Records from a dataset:
%%

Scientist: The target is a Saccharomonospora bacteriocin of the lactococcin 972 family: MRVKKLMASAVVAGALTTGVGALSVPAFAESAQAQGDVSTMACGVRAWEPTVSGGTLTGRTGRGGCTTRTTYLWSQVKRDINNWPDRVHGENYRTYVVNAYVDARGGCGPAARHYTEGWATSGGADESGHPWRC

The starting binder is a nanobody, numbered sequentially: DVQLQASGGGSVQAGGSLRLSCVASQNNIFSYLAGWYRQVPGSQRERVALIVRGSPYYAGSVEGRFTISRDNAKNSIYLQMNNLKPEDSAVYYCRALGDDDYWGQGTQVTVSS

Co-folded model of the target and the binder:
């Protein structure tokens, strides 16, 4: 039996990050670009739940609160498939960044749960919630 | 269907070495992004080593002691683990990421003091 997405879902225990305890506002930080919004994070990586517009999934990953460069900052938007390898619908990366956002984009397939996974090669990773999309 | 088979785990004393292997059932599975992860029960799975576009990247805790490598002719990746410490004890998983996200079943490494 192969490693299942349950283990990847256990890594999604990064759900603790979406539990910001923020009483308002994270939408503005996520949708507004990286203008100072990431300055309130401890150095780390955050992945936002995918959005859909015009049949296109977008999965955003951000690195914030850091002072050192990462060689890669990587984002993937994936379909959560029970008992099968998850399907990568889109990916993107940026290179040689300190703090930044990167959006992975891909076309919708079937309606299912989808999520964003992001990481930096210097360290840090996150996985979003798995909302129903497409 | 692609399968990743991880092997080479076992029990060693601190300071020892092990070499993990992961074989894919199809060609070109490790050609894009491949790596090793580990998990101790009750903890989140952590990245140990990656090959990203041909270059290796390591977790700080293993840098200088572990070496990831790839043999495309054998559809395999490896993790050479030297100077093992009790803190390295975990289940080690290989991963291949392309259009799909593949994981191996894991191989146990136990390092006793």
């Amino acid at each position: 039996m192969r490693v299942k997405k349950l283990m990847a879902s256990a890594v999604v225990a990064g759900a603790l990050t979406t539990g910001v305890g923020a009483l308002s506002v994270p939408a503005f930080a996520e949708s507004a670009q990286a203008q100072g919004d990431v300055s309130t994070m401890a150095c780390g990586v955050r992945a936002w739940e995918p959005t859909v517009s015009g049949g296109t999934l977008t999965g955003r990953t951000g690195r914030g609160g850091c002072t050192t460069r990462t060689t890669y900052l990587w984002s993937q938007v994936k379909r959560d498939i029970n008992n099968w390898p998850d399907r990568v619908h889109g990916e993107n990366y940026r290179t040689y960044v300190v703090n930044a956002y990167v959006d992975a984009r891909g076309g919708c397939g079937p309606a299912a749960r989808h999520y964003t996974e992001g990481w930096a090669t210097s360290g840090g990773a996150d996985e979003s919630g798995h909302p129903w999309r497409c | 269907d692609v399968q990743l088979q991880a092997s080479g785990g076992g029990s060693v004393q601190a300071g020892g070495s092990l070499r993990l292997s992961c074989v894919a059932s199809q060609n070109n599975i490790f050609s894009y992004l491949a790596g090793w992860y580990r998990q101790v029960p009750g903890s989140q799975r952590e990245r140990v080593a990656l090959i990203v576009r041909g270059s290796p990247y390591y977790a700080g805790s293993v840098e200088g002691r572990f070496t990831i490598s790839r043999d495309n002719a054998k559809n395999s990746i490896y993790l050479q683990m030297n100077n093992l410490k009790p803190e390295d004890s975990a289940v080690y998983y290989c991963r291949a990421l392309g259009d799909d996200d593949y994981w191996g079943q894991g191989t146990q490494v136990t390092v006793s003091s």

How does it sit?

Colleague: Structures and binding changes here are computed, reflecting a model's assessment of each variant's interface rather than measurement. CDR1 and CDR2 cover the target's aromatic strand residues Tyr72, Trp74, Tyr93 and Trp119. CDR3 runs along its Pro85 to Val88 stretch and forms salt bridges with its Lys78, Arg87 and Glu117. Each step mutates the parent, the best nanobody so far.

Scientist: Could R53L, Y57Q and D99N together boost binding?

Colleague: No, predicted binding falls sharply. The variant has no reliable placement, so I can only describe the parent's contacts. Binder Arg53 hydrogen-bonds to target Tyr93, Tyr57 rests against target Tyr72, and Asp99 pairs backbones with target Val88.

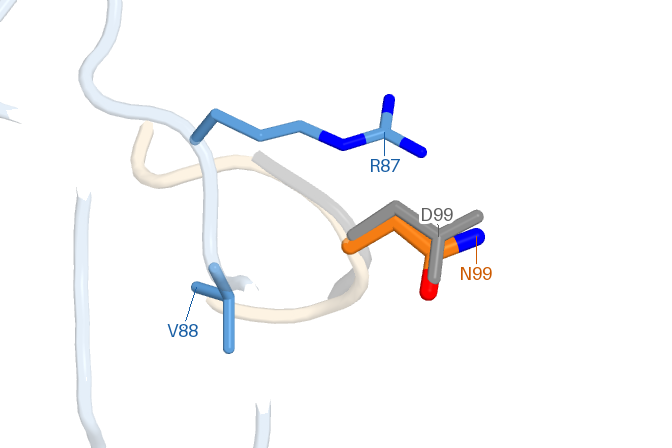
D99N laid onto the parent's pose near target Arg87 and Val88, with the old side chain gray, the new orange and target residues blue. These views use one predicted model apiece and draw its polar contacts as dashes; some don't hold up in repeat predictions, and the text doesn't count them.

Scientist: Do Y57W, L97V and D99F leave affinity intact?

%%

[Exercise goal]:
Without including any pictures, reproduce the data exactly.

[Result of this task]:
Scientist: The target is a Saccharomonospora bacteriocin of the lactococcin 972 family: MRVKKLMASAVVAGALTTGVGALSVPAFAESAQAQGDVSTMACGVRAWEPTVSGGTLTGRTGRGGCTTRTTYLWSQVKRDINNWPDRVHGENYRTYVVNAYVDARGGCGPAARHYTEGWATSGGADESGHPWRC

The starting binder is a nanobody, numbered sequentially: DVQLQASGGGSVQAGGSLRLSCVASQNNIFSYLAGWYRQVPGSQRERVALIVRGSPYYAGSVEGRFTISRDNAKNSIYLQMNNLKPEDSAVYYCRALGDDDYWGQGTQVTVSS

Co-folded model of the target and the binder:
């Protein structure tokens, strides 16, 4: 039996990050670009739940609160498939960044749960919630 | 269907070495992004080593002691683990990421003091 997405879902225990305890506002930080919004994070990586517009999934990953460069900052938007390898619908990366956002984009397939996974090669990773999309 | 088979785990004393292997059932599975992860029960799975576009990247805790490598002719990746410490004890998983996200079943490494 192969490693299942349950283990990847256990890594999604990064759900603790979406539990910001923020009483308002994270939408503005996520949708507004990286203008100072990431300055309130401890150095780390955050992945936002995918959005859909015009049949296109977008999965955003951000690195914030850091002072050192990462060689890669990587984002993937994936379909959560029970008992099968998850399907990568889109990916993107940026290179040689300190703090930044990167959006992975891909076309919708079937309606299912989808999520964003992001990481930096210097360290840090996150996985979003798995909302129903497409 | 692609399968990743991880092997080479076992029990060693601190300071020892092990070499993990992961074989894919199809060609070109490790050609894009491949790596090793580990998990101790009750903890989140952590990245140990990656090959990203041909270059290796390591977790700080293993840098200088572990070496990831790839043999495309054998559809395999490896993790050479030297100077093992009790803190390295975990289940080690290989991963291949392309259009799909593949994981191996894991191989146990136990390092006793």
């Amino acid at each position: 039996m192969r490693v299942k997405k349950l283990m990847a879902s256990a890594v999604v225990a990064g759900a603790l990050t979406t539990g910001v305890g923020a009483l308002s506002v994270p939408a503005f930080a996520e949708s507004a670009q990286a203008q100072g919004d990431v300055s309130t994070m401890a150095c780390g990586v955050r992945a936002w739940e995918p959005t859909v517009s015009g049949g296109t999934l977008t999965g955003r990953t951000g690195r914030g609160g850091c002072t050192t460069r990462t060689t890669y900052l990587w984002s993937q938007v994936k379909r959560d498939i029970n008992n099968w390898p998850d399907r990568v619908h889109g990916e993107n990366y940026r290179t040689y960044v300190v703090n930044a956002y990167v959006d992975a984009r891909g076309g919708c397939g079937p309606a299912a749960r989808h999520y964003t996974e992001g990481w930096a090669t210097s360290g840090g990773a996150d996985e979003s919630g798995h909302p129903w999309r497409c | 269907d692609v399968q990743l088979q991880a092997s080479g785990g076992g029990s060693v004393q601190a300071g020892g070495s092990l070499r993990l292997s992961c074989v894919a059932s199809q060609n070109n599975i490790f050609s894009y992004l491949a790596g090793w992860y580990r998990q101790v029960p009750g903890s989140q799975r952590e990245r140990v080593a990656l090959i990203v576009r041909g270059s290796p990247y390591y977790a700080g805790s293993v840098e200088g002691r572990f070496t990831i490598s790839r043999d495309n002719a054998k559809n395999s990746i490896y993790l050479q683990m030297n100077n093992l410490k009790p803190e390295d004890s975990a289940v080690y998983y290989c991963r291949a990421l392309g259009d799909d996200d593949y994981w191996g079943q894991g191989t146990q490494v136990t390092v006793s003091s």

How does it sit?

Colleague: Structures and binding changes here are computed, reflecting a model's assessment of each variant's interface rather than measurement. CDR1 and CDR2 cover the target's aromatic strand residues Tyr72, Trp74, Tyr93 and Trp119. CDR3 runs along its Pro85 to Val88 stretch and forms salt bridges with its Lys78, Arg87 and Glu117. Each step mutates the parent, the best nanobody so far.

Scientist: Could R53L, Y57Q and D99N together boost binding?

Colleague: No, predicted binding falls sharply. The variant has no reliable placement, so I can only describe the parent's contacts. Binder Arg53 hydrogen-bonds to target Tyr93, Tyr57 rests against target Tyr72, and Asp99 pairs backbones with target Val88.

D99N laid onto the parent's pose near target Arg87 and Val88, with the old side chain gray, the new orange and target residues blue. These views use one predicted model apiece and draw its polar contacts as dashes; some don't hold up in repeat predictions, and the text doesn't count them.

Scientist: Do Y57W, L97V and D99F leave affinity intact?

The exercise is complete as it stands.